━━ ENTRIES SUPPLIED ━━

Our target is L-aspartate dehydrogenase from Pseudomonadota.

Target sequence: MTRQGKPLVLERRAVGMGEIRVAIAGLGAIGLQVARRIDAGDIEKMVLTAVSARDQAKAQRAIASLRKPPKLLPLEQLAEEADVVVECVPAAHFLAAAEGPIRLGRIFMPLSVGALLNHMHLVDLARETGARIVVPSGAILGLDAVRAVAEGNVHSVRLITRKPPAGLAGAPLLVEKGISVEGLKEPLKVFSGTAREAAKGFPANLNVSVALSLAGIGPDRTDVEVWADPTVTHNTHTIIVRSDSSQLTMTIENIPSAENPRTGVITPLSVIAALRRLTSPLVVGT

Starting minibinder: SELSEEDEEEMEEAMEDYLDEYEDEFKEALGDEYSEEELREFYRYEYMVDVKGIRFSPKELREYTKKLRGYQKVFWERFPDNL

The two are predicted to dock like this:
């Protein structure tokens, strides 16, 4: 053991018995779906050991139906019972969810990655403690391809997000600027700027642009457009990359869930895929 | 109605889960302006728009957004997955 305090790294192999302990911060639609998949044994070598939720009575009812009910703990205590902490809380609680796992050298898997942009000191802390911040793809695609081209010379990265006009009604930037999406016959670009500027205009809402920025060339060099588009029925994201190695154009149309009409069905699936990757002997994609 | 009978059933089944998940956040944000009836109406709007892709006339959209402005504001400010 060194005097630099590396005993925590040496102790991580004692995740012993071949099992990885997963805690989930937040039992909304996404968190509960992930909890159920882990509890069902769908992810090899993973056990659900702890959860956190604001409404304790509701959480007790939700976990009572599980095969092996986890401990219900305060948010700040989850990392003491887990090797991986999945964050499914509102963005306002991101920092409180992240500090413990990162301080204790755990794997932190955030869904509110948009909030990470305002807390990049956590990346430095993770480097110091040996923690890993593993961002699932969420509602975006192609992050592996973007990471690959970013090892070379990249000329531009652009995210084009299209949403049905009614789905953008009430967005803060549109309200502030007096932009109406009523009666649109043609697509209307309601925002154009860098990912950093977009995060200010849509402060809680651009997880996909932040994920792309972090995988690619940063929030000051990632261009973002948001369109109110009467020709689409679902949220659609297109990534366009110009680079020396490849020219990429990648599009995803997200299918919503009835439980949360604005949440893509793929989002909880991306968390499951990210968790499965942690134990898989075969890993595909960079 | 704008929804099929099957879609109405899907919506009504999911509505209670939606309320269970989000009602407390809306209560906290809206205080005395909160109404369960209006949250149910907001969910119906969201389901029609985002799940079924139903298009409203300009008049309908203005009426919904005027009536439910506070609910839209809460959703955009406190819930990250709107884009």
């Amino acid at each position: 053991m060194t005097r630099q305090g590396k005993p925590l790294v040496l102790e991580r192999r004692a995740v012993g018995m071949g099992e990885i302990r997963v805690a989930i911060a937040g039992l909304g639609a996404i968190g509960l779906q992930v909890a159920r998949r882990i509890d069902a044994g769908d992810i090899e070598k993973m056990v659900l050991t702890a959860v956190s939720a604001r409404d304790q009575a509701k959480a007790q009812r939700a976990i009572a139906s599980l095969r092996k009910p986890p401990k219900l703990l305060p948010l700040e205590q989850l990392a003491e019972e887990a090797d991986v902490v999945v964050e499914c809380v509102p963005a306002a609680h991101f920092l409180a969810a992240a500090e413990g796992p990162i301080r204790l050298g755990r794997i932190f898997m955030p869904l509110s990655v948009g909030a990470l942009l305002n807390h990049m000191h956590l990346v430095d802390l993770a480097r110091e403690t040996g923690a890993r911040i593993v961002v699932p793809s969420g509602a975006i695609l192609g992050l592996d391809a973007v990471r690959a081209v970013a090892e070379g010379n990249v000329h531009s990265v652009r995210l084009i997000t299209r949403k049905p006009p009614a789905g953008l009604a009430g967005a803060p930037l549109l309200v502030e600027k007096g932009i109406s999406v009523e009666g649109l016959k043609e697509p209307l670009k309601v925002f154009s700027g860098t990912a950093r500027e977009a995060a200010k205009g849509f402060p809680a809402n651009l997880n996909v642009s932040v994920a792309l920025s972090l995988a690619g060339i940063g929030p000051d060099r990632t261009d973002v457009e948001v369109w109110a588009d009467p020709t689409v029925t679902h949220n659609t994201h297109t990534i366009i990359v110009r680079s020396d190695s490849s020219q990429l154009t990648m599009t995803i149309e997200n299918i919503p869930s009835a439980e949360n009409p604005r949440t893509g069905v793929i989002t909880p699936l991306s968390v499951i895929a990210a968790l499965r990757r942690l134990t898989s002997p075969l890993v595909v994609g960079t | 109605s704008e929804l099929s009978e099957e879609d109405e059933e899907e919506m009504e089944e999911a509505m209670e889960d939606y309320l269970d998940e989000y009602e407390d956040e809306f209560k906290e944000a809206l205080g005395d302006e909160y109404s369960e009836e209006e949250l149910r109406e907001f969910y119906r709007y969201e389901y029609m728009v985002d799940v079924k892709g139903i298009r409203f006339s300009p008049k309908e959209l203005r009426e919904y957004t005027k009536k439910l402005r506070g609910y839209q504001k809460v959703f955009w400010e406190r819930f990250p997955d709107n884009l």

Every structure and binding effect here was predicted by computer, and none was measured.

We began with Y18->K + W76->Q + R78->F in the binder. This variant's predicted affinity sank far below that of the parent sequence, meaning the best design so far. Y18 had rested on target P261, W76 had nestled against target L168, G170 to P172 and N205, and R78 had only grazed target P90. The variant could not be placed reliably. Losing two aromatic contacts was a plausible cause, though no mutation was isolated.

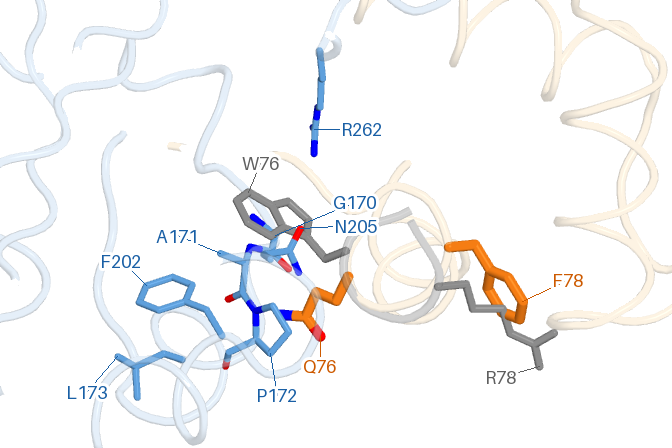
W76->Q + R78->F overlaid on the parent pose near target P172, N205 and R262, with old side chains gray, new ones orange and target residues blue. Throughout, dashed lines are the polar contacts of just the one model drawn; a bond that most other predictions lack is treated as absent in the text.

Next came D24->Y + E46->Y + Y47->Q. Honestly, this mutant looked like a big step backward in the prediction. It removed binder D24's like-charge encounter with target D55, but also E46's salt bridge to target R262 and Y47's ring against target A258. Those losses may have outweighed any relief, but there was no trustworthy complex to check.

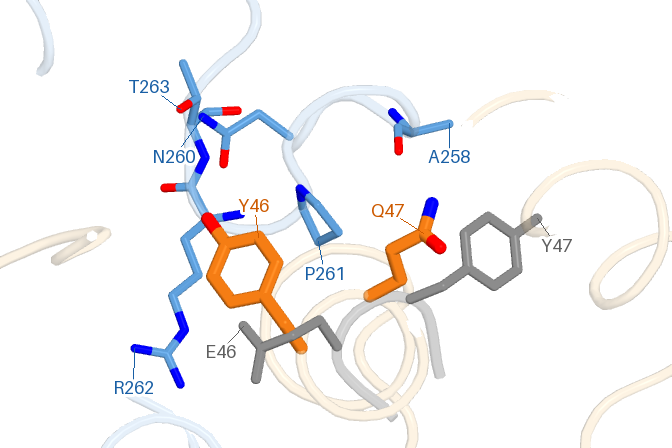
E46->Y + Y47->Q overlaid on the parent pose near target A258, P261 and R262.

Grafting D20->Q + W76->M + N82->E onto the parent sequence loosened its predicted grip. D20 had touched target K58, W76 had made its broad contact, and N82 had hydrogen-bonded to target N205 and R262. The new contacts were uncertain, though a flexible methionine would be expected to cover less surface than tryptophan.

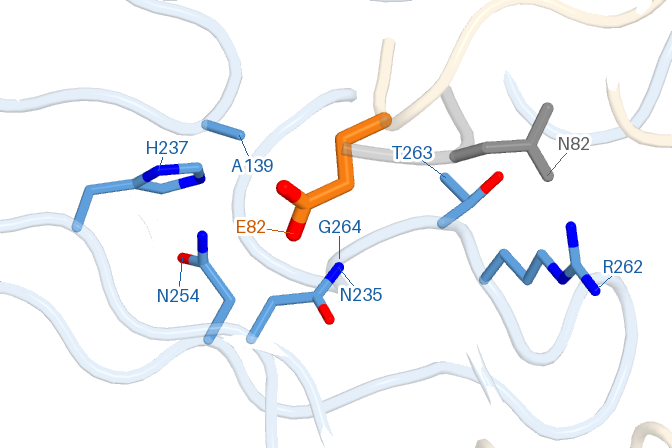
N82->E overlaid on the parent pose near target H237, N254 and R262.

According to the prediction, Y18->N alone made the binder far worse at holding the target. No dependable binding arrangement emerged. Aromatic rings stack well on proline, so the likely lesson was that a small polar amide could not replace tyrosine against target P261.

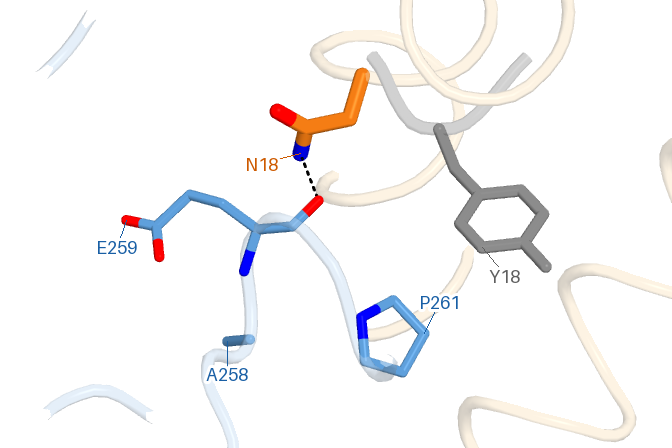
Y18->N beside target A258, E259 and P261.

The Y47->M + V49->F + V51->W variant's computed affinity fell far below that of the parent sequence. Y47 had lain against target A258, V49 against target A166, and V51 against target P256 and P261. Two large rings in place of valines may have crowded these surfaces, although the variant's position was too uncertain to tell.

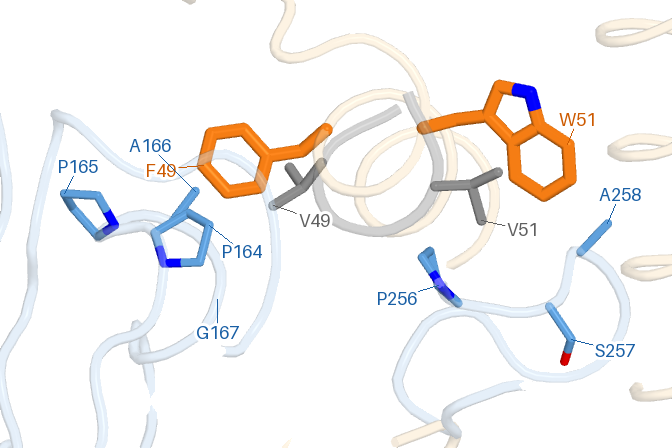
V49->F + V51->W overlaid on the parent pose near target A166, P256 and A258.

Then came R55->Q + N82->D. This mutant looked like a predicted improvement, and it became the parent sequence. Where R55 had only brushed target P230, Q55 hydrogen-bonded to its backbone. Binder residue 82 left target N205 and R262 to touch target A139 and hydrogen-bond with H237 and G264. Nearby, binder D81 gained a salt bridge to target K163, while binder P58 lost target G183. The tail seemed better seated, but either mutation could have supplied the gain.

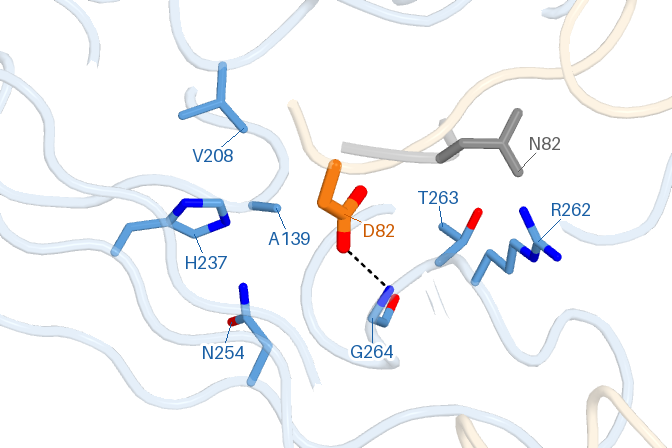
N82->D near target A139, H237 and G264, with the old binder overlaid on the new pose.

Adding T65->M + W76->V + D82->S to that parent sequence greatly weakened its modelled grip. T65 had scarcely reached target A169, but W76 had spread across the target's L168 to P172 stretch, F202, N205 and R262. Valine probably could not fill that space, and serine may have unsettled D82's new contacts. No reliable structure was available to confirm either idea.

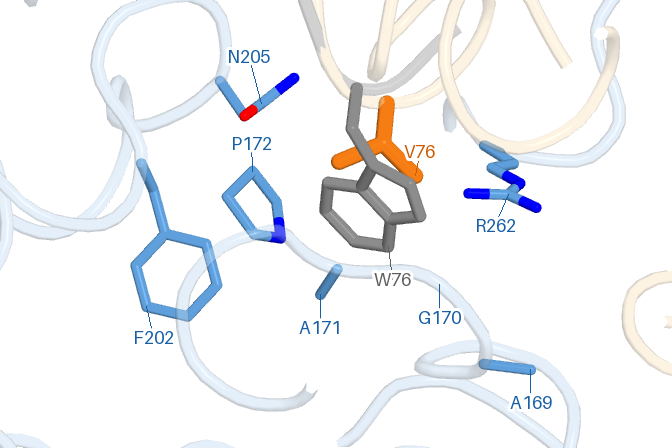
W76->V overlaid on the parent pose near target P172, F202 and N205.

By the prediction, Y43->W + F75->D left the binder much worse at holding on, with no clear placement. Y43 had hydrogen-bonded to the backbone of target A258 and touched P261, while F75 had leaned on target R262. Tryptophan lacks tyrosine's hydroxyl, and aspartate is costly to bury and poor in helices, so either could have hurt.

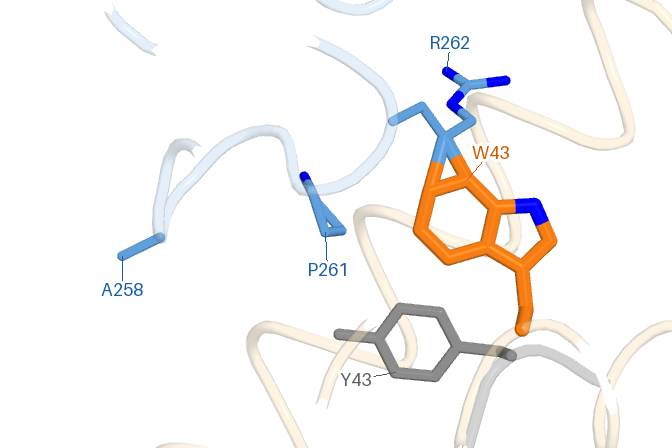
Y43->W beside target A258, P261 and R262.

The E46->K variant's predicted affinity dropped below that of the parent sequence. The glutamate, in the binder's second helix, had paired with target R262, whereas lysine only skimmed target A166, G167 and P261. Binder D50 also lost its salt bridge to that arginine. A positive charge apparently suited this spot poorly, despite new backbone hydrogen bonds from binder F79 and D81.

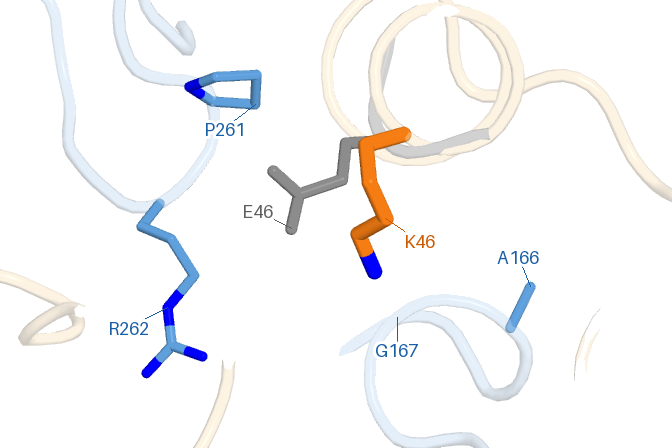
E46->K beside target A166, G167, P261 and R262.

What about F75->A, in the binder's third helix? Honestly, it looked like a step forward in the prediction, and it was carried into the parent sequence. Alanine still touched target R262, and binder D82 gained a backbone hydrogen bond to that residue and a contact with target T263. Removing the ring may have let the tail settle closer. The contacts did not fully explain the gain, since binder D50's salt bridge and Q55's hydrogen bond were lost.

━━━

TRY IT: Output exactly the lines above, beginning at the one with "N82->E overlaid on" and stopping after the one with "W76->V overlaid on". Pictures are to be omitted.

ANSWER SPACE:
N82->E overlaid on the parent pose near target H237, N254 and R262.

According to the prediction, Y18->N alone made the binder far worse at holding the target. No dependable binding arrangement emerged. Aromatic rings stack well on proline, so the likely lesson was that a small polar amide could not replace tyrosine against target P261.

Y18->N beside target A258, E259 and P261.

The Y47->M + V49->F + V51->W variant's computed affinity fell far below that of the parent sequence. Y47 had lain against target A258, V49 against target A166, and V51 against target P256 and P261. Two large rings in place of valines may have crowded these surfaces, although the variant's position was too uncertain to tell.

V49->F + V51->W overlaid on the parent pose near target A166, P256 and A258.

Then came R55->Q + N82->D. This mutant looked like a predicted improvement, and it became the parent sequence. Where R55 had only brushed target P230, Q55 hydrogen-bonded to its backbone. Binder residue 82 left target N205 and R262 to touch target A139 and hydrogen-bond with H237 and G264. Nearby, binder D81 gained a salt bridge to target K163, while binder P58 lost target G183. The tail seemed better seated, but either mutation could have supplied the gain.

N82->D near target A139, H237 and G264, with the old binder overlaid on the new pose.

Adding T65->M + W76->V + D82->S to that parent sequence greatly weakened its modelled grip. T65 had scarcely reached target A169, but W76 had spread across the target's L168 to P172 stretch, F202, N205 and R262. Valine probably could not fill that space, and serine may have unsettled D82's new contacts. No reliable structure was available to confirm either idea.

W76->V overlaid on the parent pose near target P172, F202 and N205.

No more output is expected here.